Jumat, 21 Mei 2021 - 02:31 WIB

5 tahun yang lalu

logo

Pemerintah Gelontorkan 4,9 Triliun Rupiah untuk Program Kartu Prakerja

Jakarta | klikku.net – Peringatan Hari Kebangkitan Nasional tahun ini memiliki makna mendalam bagi bangsa Indonesia. Di tengah pandemi yang melanda, segenap anak bangsa terus bersinergi dan beradaptasi, dalam kondisi yang berdampak besar terhadap kesehatan dan perekonomian.

Dibanding tahun lalu, berbagai indikator dari segi perekonomian maupun terkait Covid-19, perlahan telah menunjukkan perbaikan yang konsisten. Salah satu inisiasi yang dilakukan Pemerintah yaitu Kartu Prakerja, terbukti telah membawa dampak positif bagi masyarakat di tengah pandemi.

Pada tahun 2020, lebih dari 5,5 juta orang tercatat sebagai penerima Program Kartu Prakerja. Dan tahun ini per 18 Mei 2021, tercatat lebih dari 2,7 juta orang jadi penerima program tersebut.

Pada Hari Kebangkitan Nasional tahun ini, Menteri Koordinator Bidang Perekonomian Airlangga Hartarto menyebut, para penerima Kartu Prakerja adalah calon Pahlawan Kebangkitan Nasional. Karena pada masa pandemi yang berdampak di sektor perekonomian, negara membutuhkan semua orang yang mau beradaptasi dengan keadaan.

“Kita membutuhkan ujung tombak yaitu orang-orang yang tidak menyerah pada keadaan, mau berubah, mau bangkit, mau meningkatkan kemampuan, mau menerima tantangan, serta mau memberikan manfaat kepada orang lain. Dan saya yakin, semua yang mengikuti Kartu Prakerja memiliki kemauan itu dalam dirinya,” ujar Airlangga, Kamis (20/5/2021).

Pada tahun 2021, lebih dari 62 juta orang mendaftar di website Kartu Prakerja. Hasil survei lembaga independen terhadap penerima Kartu Prakerja mengkonfirmasi, bahwa animo masyarakat terhadap program tersebut sangat tinggi. Tingginya minat itu, juga diikuti dengan kepuasan terhadap pelayanan dan manfaat Kartu Prakerja.

20 Mei 2021, lembaga survei independen Cyrusnetwork merilis hasil survei terkait persepsi penerima Program Kartu Prakerja, yang menyatakan 80,9% responden setuju dan 15,1% responden sangat setuju. Setelah mengikuti pelatihan Prorgam Kartu Prakerja para penerima program memiliki tambahan keterampilan.
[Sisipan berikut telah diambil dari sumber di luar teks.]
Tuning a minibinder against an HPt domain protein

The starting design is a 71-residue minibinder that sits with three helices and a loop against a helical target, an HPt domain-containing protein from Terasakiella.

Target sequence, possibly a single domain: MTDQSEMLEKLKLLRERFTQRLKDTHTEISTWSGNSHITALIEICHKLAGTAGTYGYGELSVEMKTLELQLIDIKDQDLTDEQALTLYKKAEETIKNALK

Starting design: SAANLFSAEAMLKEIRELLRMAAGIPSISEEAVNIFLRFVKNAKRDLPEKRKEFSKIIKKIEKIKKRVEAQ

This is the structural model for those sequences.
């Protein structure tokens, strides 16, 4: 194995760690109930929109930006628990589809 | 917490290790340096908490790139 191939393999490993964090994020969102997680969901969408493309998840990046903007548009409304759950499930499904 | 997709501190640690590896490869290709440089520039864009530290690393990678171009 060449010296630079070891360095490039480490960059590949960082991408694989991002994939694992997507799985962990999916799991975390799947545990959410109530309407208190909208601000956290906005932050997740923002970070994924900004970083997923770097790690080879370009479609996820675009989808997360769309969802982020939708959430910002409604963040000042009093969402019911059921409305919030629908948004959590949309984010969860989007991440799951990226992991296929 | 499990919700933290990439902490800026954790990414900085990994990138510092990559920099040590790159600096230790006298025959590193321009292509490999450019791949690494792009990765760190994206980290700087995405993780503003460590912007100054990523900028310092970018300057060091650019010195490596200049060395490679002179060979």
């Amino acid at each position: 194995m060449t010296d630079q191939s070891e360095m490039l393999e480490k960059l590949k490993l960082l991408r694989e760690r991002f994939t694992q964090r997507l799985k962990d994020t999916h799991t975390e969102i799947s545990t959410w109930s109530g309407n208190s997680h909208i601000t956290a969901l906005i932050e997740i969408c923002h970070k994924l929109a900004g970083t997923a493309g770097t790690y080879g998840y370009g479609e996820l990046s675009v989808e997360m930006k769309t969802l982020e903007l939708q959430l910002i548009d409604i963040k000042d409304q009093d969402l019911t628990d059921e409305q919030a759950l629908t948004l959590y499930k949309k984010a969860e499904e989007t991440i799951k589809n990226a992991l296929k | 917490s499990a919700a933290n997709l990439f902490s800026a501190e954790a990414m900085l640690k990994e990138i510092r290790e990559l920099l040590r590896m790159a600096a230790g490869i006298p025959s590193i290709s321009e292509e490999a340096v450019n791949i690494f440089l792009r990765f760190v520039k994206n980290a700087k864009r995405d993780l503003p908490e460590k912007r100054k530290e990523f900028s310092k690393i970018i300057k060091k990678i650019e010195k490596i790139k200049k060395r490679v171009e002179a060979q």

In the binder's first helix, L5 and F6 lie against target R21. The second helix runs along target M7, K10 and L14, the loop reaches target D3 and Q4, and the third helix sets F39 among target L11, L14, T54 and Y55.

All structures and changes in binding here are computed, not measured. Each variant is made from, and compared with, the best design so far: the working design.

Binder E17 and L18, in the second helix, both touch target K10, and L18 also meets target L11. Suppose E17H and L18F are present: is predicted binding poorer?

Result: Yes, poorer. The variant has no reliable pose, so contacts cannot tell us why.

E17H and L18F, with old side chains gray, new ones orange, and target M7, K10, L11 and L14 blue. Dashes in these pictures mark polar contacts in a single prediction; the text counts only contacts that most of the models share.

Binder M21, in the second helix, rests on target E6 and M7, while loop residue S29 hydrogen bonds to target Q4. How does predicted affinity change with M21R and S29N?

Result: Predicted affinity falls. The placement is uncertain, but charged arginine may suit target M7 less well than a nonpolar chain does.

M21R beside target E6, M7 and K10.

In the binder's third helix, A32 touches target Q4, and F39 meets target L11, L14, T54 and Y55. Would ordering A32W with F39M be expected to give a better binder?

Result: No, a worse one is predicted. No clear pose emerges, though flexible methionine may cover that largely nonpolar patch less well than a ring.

Kemudian 72% responden setuju dan 26% sangat setuju, bahwa Program kartu prakerja berfugsi sebagai jaring pengamanan sosial di tengah pandemi. Adanya program ini menurunkan tingkat pengangguran di antara penerima Kartu Prakerja.

Setelah mengikuti Program Kartu Prakerja, terjadi peningkatan sebesar 13% dalam jumlah kelompok wirausaha. Naiknya jumlah wirausahawan saat ini telah sesuai dengan sasaran Program Kartu Prakerja. Semakin banyak jumlah wirausahawan dan jumlah usaha yang berkembang maka akan terjadi penyerapan tenaga kerja.

“Jika hal itu terjadi secara masif, tentu akan dapat mengangkat produktivitas dan ekonomi nasional. Nanti pada saat itulah para penerima Kartu Prakerja mampu mengangkat kepala dan tidak lagi menjadi calon. Namun sudah menjadi Pahlawan Kebangkitan Nasional di untuk ekonomi Indonesia,” tambahnya.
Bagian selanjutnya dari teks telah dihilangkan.